A treatment of the inhibitory effect of neutral organic surfactants at high surface coverages is provided, based on the following assumptions: o (I) The activated complex for the electrode reaction is specifically adsorbed and is the same independent of whether it is formed by displacement of adsorbed solvent molecules or of adsorbed surfactant molecules. (II) The theory of absolute reaction rates applies. (III) The surfactant is adsorbed under equilibrium conditions. With these assumptions, a statistical mechanical treatment of different models of the adsorbed monolayer leads to a general expression for the ratio ( k v S=1/ k v S=0) of the rate constant at high surface coverages to the corresponding rate constant in the absence of the surfactant.
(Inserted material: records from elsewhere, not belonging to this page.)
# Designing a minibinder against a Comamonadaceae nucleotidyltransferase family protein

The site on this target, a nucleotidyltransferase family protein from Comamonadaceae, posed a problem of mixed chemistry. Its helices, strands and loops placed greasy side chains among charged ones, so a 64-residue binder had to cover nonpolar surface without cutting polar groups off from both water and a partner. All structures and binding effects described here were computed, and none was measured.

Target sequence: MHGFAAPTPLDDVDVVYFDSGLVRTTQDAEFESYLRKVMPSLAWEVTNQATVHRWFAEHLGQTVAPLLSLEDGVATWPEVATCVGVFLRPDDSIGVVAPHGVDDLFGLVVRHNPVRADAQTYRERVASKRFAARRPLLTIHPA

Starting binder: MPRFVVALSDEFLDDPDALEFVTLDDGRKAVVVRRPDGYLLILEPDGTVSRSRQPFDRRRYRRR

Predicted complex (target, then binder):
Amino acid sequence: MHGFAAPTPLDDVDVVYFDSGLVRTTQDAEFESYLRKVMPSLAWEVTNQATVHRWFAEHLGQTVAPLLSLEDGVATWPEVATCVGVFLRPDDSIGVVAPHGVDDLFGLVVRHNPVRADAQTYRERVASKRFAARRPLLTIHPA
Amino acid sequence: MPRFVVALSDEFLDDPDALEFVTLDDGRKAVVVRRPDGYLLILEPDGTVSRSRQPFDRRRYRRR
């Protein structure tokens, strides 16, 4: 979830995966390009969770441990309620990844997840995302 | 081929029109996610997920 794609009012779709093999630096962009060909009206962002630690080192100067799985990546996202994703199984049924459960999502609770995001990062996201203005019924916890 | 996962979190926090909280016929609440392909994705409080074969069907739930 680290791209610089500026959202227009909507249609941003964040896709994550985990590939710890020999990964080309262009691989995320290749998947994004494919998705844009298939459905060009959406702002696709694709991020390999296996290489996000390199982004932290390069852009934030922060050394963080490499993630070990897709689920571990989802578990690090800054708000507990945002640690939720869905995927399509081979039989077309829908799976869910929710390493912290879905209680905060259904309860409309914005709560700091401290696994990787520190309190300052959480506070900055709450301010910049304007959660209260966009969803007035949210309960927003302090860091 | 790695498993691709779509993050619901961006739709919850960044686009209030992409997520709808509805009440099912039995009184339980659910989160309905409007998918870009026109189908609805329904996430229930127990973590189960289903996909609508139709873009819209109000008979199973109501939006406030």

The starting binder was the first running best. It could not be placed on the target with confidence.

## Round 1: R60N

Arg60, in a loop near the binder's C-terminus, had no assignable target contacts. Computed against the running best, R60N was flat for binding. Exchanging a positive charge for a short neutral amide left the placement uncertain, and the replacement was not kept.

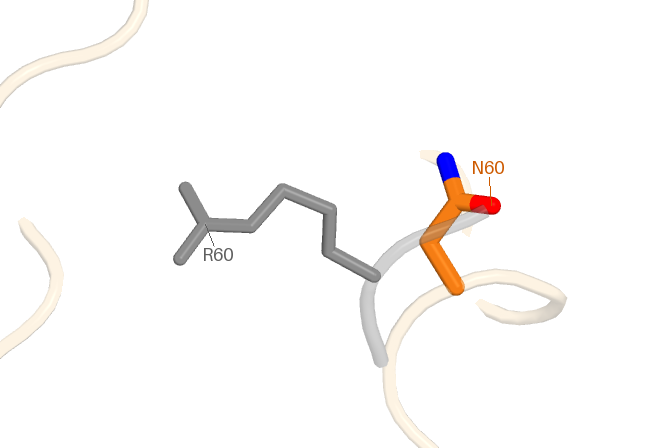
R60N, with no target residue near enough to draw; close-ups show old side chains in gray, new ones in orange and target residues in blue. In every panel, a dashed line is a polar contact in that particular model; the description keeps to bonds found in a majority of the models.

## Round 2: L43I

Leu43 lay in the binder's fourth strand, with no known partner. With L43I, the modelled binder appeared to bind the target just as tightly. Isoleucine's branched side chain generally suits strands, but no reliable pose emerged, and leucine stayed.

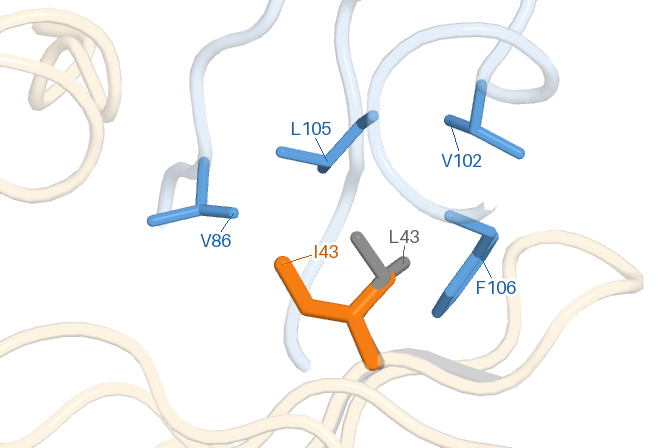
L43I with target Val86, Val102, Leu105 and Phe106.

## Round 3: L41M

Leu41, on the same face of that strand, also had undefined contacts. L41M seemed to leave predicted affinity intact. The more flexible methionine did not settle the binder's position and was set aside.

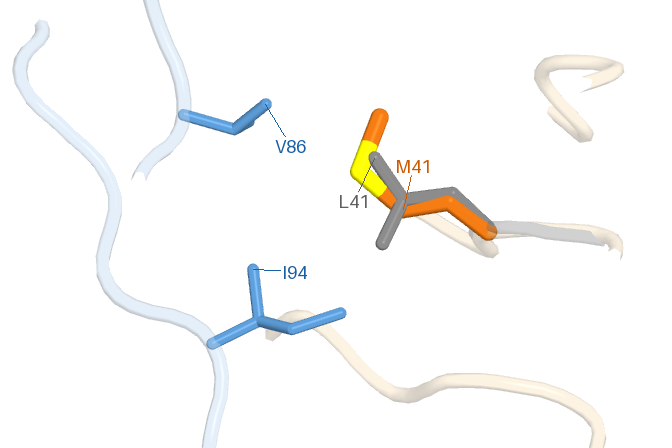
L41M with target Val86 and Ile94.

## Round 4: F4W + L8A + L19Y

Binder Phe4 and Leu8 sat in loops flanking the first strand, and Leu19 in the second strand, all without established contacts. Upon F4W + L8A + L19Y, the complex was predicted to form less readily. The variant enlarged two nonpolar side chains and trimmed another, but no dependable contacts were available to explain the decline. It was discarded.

This expression consists of a factor depending upon the bulk concentration of the surfactant, which is identical to that proposed by Lipkowski and Galus [1], a factor depending upon the standard free energy of adsorption of the surfactant at zero coverage, as well as a factor accounting for the lateral interaction energies of adsorbed solvent molecules, surfactant molecules and reacting particles between themselves. The inhibitory effect of aliphatic alcohols upon the kinetics of Cd 2+ and Cu 2+ electroreduction is examined in the light of this theoretical expression. It is suggested that the energy spent in overcoming the ion-dipole interactions between the charged activated complex and the neighbouring adsorbed water molecules as we pass from a solvent-covered to a surfactant-covered electrode surface is responsible for a decrease in the ( k v S=1/ k v S=0) ratio by some orders of magnitude.